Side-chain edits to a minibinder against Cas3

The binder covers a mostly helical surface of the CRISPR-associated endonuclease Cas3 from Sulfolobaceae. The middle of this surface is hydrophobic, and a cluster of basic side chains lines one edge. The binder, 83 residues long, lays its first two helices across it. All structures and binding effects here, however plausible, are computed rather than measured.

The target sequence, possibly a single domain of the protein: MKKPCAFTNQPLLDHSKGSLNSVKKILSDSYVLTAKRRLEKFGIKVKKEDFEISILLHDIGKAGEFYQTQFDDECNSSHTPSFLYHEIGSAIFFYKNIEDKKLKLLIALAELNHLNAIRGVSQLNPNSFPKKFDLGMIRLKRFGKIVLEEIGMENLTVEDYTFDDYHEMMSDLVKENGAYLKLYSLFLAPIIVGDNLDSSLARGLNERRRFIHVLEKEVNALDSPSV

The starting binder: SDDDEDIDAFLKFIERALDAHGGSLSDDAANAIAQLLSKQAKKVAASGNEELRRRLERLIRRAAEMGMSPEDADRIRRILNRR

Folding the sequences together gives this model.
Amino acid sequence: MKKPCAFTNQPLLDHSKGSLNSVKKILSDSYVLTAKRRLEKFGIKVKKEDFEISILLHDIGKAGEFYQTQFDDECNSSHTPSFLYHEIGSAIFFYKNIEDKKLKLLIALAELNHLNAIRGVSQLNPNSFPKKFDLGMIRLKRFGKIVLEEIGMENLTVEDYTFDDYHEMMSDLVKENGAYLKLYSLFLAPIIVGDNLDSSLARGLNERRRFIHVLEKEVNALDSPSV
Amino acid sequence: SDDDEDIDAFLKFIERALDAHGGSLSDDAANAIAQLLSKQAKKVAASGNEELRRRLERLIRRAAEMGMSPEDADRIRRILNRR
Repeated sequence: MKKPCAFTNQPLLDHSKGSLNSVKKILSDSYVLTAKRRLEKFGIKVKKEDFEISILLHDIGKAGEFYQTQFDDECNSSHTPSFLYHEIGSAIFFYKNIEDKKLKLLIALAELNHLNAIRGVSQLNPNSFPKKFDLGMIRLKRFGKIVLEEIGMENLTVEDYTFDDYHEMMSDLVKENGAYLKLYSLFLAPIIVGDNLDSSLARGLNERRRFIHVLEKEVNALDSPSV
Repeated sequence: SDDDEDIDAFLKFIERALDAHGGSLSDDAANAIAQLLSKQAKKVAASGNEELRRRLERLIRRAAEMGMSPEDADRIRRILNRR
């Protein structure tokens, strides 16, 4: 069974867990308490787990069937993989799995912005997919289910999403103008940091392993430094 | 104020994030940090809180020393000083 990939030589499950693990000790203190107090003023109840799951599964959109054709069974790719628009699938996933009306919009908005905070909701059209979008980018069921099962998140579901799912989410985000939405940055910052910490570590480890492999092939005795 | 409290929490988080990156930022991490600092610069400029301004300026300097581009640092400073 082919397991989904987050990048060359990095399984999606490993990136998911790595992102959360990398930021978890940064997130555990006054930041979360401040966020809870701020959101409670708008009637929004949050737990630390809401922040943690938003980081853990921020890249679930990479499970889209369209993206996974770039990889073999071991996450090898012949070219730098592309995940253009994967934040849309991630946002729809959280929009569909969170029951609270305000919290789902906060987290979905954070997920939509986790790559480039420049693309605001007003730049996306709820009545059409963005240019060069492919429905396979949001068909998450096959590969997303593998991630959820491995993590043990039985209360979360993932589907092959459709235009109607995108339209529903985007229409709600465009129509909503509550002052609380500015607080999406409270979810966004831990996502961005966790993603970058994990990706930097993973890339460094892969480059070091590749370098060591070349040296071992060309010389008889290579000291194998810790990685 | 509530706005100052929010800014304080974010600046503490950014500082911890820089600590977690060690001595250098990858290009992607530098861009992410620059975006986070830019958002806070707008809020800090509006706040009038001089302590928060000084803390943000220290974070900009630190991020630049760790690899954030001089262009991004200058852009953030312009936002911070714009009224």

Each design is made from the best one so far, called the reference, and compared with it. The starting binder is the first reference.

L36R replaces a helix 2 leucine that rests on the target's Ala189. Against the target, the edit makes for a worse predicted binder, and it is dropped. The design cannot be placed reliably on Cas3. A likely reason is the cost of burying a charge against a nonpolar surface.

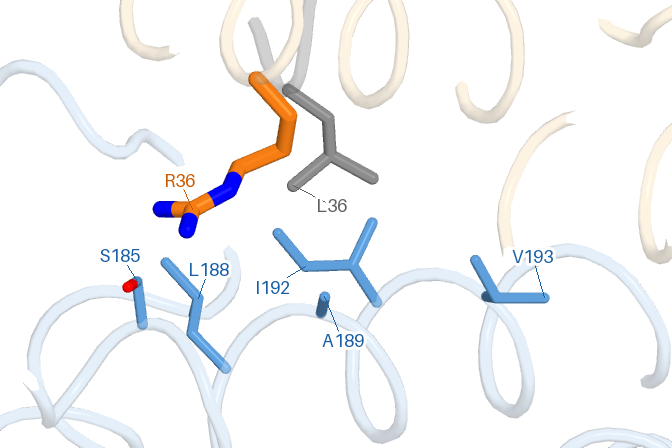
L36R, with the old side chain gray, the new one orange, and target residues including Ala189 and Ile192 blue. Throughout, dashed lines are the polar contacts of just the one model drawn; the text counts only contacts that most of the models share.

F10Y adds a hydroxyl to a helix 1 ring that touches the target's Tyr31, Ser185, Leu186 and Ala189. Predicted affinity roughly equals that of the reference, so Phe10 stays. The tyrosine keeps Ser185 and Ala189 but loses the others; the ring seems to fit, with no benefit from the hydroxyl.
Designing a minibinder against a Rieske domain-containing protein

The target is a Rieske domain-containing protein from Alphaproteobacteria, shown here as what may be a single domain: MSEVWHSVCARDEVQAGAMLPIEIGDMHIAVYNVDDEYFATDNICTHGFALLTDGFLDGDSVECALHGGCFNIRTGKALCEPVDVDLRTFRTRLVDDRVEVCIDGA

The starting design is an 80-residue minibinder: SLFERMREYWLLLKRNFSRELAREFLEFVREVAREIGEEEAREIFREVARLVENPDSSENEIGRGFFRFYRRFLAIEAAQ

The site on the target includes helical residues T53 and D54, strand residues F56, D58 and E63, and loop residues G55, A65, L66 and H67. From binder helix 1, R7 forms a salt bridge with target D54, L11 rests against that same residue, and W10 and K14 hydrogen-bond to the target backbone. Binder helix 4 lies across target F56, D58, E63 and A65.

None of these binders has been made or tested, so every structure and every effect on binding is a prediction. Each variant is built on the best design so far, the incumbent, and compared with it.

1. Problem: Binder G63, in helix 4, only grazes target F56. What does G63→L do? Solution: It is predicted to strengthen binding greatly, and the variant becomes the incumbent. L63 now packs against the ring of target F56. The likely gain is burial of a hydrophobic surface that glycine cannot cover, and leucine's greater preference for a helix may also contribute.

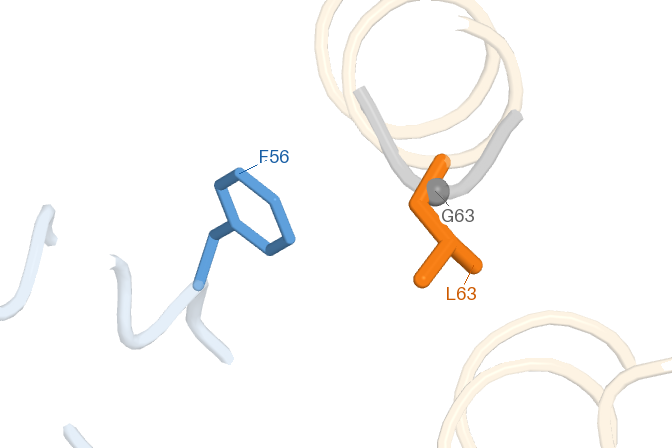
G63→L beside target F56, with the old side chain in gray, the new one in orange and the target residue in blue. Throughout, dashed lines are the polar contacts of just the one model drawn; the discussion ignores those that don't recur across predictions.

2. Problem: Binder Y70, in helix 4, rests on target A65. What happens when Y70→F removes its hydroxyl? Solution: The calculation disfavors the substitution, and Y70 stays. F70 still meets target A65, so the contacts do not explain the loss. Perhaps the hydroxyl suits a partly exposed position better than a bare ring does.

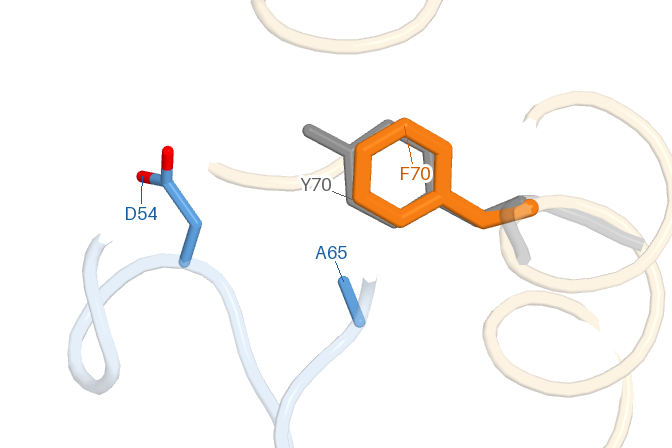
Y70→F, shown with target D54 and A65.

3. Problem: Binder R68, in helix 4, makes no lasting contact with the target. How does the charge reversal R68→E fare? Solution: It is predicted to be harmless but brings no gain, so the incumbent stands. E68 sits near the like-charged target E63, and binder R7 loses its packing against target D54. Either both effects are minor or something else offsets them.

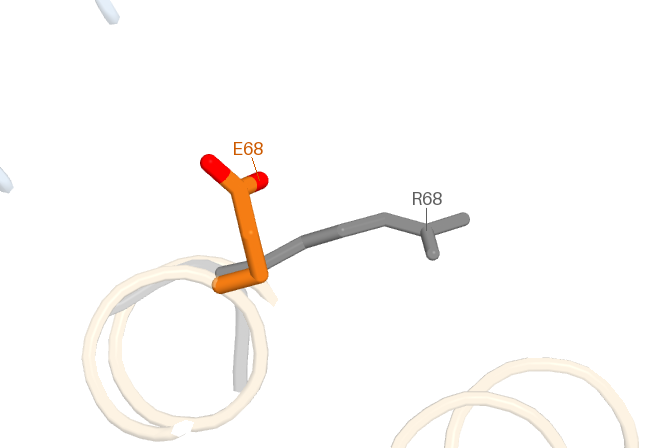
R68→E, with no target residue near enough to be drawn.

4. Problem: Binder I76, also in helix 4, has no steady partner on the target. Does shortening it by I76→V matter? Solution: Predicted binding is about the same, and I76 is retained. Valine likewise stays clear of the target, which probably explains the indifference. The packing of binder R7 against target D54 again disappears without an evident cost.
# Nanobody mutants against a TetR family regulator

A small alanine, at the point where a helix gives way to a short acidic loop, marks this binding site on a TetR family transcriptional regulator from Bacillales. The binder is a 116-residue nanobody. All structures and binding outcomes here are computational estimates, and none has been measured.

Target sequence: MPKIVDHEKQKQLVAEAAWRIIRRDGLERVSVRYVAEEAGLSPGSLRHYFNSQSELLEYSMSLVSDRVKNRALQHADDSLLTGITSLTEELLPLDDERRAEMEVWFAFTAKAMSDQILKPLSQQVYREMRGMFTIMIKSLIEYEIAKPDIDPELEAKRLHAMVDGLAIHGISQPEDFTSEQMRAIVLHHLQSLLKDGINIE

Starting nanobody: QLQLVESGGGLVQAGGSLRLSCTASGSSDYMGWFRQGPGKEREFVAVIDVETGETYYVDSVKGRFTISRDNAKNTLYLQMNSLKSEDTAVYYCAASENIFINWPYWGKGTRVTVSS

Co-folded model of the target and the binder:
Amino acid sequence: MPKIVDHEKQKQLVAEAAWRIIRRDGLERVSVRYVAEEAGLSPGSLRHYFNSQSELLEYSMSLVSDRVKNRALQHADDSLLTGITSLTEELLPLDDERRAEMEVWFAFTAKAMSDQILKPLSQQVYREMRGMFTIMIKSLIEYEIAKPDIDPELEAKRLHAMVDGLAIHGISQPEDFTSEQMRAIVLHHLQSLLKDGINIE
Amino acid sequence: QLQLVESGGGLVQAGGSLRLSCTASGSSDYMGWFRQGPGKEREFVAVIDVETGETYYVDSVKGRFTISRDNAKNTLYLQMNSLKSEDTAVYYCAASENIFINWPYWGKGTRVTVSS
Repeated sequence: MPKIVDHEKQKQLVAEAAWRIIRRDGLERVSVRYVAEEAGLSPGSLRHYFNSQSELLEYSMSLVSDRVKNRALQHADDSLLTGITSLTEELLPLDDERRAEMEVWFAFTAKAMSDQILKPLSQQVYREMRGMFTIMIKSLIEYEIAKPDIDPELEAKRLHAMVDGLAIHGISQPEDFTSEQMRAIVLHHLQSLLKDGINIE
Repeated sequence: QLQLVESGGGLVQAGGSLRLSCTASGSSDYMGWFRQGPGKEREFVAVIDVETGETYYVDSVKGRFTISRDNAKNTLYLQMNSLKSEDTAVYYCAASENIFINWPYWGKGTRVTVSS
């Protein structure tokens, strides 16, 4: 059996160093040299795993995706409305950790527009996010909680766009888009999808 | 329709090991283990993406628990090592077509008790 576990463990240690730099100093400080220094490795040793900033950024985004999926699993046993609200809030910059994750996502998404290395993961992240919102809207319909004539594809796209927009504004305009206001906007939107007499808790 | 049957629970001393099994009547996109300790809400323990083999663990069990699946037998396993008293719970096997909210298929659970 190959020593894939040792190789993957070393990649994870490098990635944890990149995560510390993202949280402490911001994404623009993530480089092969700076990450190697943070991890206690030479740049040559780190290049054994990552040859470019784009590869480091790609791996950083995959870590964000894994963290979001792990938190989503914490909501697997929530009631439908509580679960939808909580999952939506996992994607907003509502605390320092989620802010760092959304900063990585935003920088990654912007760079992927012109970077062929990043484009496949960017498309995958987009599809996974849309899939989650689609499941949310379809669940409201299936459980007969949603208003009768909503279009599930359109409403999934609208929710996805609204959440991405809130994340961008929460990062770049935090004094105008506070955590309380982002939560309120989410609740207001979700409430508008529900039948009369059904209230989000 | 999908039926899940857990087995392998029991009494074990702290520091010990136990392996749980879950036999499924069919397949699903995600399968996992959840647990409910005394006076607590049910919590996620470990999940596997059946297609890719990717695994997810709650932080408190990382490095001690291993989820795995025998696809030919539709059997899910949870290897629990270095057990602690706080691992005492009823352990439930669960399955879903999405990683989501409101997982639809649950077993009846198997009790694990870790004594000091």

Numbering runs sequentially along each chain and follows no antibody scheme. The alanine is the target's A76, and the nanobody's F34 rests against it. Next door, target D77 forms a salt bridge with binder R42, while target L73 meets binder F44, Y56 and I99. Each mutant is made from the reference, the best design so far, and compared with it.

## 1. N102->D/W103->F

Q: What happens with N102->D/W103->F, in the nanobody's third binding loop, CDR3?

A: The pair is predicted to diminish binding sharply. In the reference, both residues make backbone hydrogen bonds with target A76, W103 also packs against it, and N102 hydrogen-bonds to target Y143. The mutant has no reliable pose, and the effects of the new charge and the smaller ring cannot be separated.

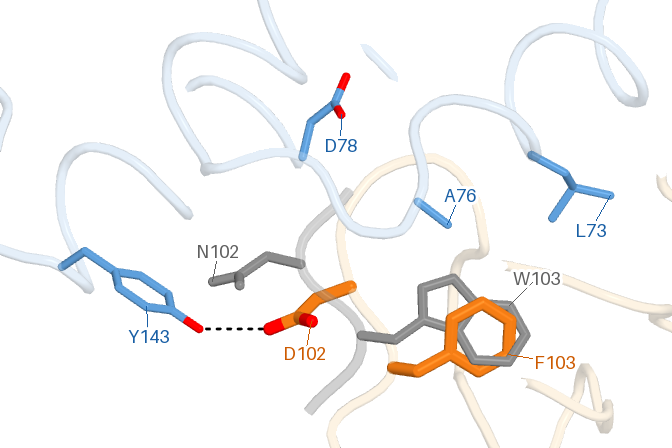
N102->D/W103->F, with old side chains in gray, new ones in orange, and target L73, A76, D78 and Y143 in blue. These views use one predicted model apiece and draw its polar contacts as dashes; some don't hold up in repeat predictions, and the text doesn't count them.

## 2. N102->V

* _How to complete this task_: Check every line of the data, and copy the ones that contain "containing".

* _Solution for this problem_:
Designing a minibinder against a Rieske domain-containing protein
The target is a Rieske domain-containing protein from Alphaproteobacteria, shown here as what may be a single domain: MSEVWHSVCARDEVQAGAMLPIEIGDMHIAVYNVDDEYFATDNICTHGFALLTDGFLDGDSVECALHGGCFNIRTGKALCEPVDVDLRTFRTRLVDDRVEVCIDGA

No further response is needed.